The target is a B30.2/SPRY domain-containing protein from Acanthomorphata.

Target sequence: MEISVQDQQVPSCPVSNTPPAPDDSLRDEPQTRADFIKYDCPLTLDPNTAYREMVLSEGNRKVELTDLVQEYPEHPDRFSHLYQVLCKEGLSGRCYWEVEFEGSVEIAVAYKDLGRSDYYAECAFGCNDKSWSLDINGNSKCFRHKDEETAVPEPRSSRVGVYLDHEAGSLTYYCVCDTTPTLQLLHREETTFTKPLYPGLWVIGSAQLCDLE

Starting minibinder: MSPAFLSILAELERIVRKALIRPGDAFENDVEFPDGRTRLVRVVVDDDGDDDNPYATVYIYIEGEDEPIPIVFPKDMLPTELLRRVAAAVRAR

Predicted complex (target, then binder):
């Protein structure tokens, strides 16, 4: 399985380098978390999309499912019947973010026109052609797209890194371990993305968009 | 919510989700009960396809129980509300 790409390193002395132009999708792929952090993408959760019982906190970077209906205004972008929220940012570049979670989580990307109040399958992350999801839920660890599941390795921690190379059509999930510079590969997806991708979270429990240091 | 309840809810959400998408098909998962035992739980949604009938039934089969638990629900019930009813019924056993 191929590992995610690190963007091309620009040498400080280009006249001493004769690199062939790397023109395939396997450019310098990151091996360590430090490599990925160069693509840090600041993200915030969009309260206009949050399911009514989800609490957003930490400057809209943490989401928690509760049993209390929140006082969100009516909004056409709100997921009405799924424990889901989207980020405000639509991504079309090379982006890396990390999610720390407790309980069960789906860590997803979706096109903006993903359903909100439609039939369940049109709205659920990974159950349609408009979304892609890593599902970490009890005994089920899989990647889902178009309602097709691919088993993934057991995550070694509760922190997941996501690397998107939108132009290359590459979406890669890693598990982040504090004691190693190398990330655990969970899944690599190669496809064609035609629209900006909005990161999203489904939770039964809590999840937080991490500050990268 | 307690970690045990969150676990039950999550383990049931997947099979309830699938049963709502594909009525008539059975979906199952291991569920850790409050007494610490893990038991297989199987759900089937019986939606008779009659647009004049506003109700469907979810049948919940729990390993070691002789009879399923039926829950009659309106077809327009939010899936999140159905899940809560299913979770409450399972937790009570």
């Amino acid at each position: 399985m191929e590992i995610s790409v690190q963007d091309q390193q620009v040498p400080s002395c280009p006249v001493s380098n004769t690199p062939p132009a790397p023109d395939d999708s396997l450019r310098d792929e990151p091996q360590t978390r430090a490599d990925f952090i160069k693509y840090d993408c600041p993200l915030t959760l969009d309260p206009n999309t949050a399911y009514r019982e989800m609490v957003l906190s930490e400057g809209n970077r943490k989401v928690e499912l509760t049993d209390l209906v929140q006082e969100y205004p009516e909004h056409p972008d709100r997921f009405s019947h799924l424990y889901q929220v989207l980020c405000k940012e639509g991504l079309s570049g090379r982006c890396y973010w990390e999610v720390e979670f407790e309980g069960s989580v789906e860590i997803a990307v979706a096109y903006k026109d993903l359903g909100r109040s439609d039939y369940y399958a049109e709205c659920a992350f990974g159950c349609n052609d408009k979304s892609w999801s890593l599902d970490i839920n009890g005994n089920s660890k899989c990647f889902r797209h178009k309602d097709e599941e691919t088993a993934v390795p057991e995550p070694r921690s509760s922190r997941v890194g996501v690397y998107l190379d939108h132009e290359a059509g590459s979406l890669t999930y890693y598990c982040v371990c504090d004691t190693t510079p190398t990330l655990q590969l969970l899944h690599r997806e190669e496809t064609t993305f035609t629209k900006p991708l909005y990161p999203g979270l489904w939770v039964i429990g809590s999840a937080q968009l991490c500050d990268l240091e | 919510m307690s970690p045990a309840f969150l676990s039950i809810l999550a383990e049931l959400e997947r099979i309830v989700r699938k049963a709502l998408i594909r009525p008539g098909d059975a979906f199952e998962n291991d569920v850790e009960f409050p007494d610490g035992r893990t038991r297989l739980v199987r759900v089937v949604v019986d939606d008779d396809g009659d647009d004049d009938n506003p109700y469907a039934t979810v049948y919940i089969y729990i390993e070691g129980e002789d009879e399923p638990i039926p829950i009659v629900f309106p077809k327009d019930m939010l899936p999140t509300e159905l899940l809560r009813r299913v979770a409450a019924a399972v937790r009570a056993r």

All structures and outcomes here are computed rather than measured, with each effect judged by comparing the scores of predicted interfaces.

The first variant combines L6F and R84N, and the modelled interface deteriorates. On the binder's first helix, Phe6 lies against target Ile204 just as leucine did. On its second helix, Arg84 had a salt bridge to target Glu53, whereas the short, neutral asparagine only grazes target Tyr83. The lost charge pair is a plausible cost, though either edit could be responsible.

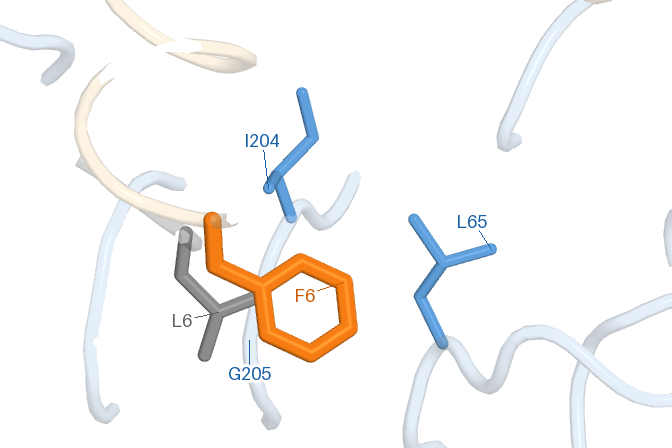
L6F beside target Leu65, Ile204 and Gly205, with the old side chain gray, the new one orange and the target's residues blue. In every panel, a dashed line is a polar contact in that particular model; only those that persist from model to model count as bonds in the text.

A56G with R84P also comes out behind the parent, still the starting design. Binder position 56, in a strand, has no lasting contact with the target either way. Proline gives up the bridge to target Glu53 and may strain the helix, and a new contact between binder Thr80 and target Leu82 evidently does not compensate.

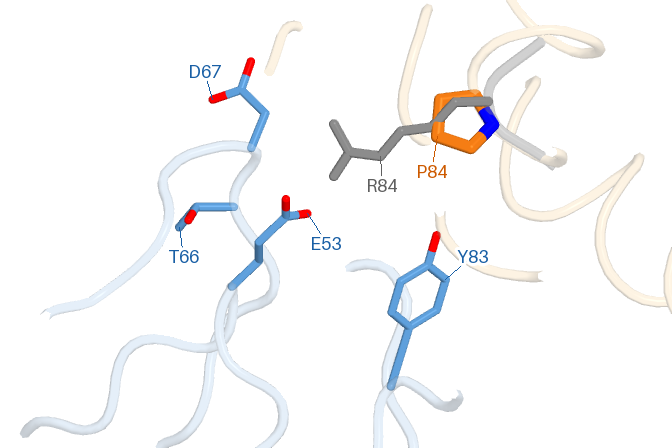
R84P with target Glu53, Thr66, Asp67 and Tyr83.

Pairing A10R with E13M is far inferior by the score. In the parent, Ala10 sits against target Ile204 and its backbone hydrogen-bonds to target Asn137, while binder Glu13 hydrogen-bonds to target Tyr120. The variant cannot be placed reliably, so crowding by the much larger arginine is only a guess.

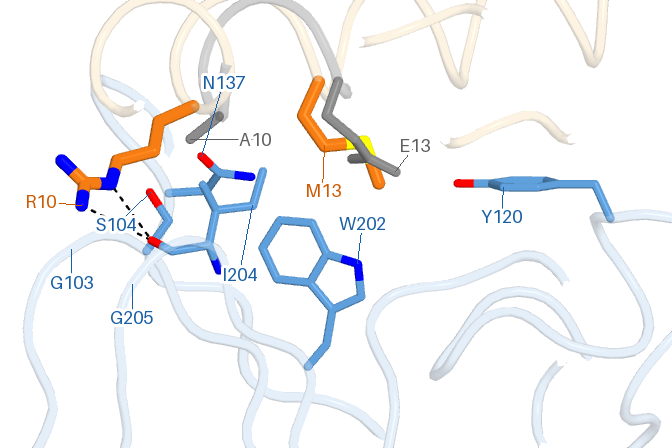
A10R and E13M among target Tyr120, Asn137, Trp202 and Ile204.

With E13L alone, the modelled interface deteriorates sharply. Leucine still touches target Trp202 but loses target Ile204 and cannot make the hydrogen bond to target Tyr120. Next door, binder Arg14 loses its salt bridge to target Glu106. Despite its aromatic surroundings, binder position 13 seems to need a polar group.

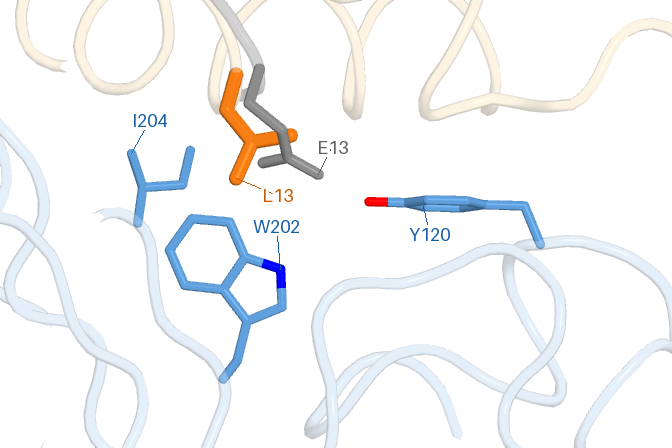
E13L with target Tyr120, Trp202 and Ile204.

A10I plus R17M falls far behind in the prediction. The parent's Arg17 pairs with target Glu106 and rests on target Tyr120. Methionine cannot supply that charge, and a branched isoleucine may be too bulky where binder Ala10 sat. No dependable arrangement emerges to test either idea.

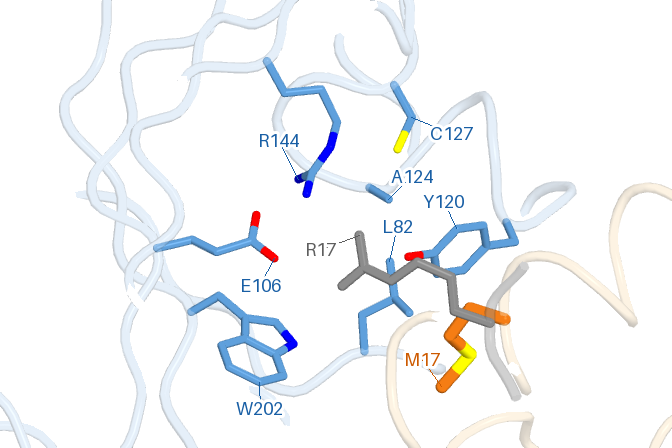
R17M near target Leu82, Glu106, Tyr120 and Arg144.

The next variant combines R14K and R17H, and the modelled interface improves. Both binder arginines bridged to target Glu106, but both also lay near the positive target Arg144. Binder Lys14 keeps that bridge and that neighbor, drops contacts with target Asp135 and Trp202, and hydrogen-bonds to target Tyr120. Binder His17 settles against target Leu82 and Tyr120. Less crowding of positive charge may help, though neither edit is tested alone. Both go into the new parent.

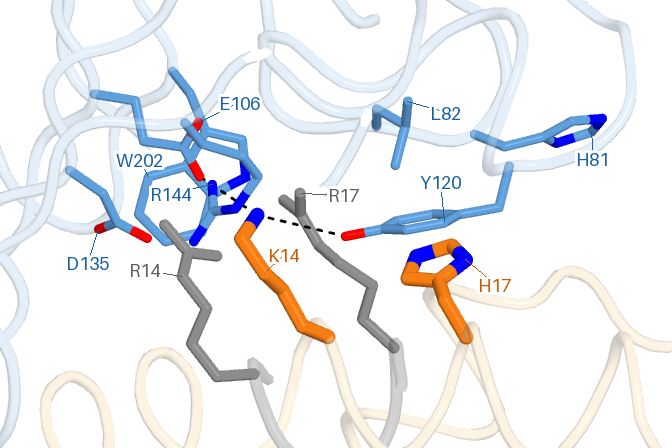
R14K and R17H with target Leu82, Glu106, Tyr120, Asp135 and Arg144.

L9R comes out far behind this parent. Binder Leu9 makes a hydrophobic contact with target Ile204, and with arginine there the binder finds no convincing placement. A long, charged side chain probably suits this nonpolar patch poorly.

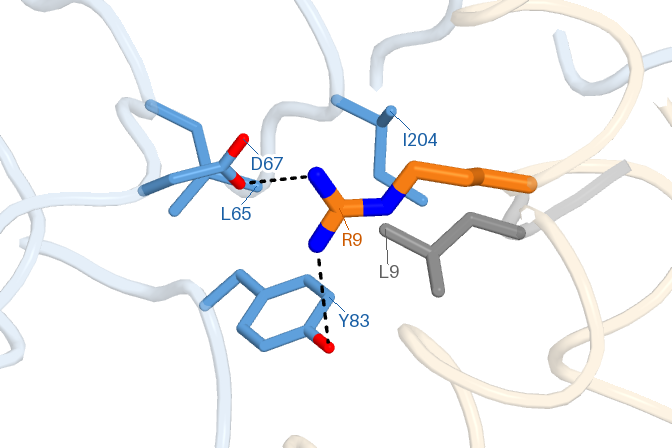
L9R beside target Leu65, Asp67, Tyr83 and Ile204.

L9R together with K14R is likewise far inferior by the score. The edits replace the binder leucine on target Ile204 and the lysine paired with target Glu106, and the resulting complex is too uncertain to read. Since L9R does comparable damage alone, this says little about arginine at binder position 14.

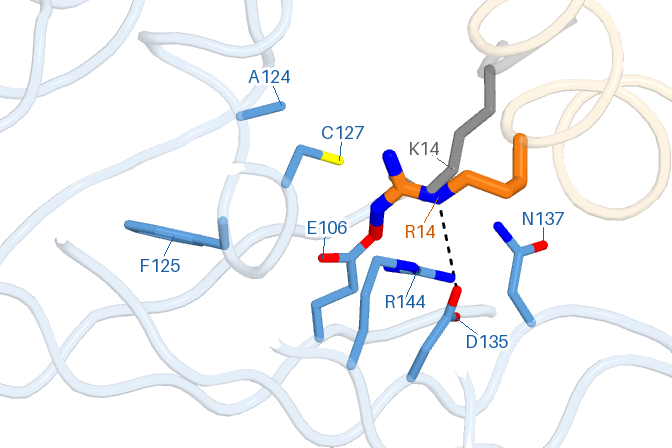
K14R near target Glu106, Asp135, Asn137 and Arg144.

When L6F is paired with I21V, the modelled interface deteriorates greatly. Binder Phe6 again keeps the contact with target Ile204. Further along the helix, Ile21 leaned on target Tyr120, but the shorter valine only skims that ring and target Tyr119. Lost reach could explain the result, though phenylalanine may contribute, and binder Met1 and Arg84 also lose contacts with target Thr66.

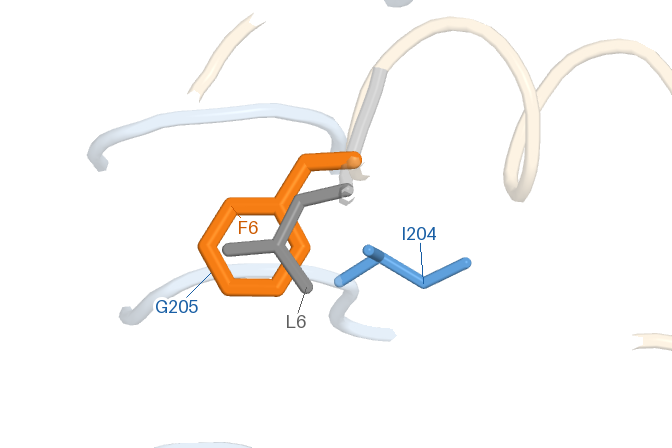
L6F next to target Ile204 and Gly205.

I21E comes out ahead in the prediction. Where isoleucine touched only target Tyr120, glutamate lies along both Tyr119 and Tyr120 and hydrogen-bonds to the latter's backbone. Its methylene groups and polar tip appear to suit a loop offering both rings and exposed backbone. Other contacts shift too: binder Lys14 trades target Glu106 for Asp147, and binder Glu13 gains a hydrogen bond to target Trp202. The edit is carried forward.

-------------------------

→ **Exercise**:
Across the data, pull every line containing the string "variant".

→ **Response to this exercise**:
The first variant combines L6F and R84N, and the modelled interface deteriorates. On the binder's first helix, Phe6 lies against target Ile204 just as leucine did. On its second helix, Arg84 had a salt bridge to target Glu53, whereas the short, neutral asparagine only grazes target Tyr83. The lost charge pair is a plausible cost, though either edit could be responsible.
Pairing A10R with E13M is far inferior by the score. In the parent, Ala10 sits against target Ile204 and its backbone hydrogen-bonds to target Asn137, while binder Glu13 hydrogen-bonds to target Tyr120. The variant cannot be placed reliably, so crowding by the much larger arginine is only a guess.
The next variant combines R14K and R17H, and the modelled interface improves. Both binder arginines bridged to target Glu106, but both also lay near the positive target Arg144. Binder Lys14 keeps that bridge and that neighbor, drops contacts with target Asp135 and Trp202, and hydrogen-bonds to target Tyr120. Binder His17 settles against target Leu82 and Tyr120. Less crowding of positive charge may help, though neither edit is tested alone. Both go into the new parent.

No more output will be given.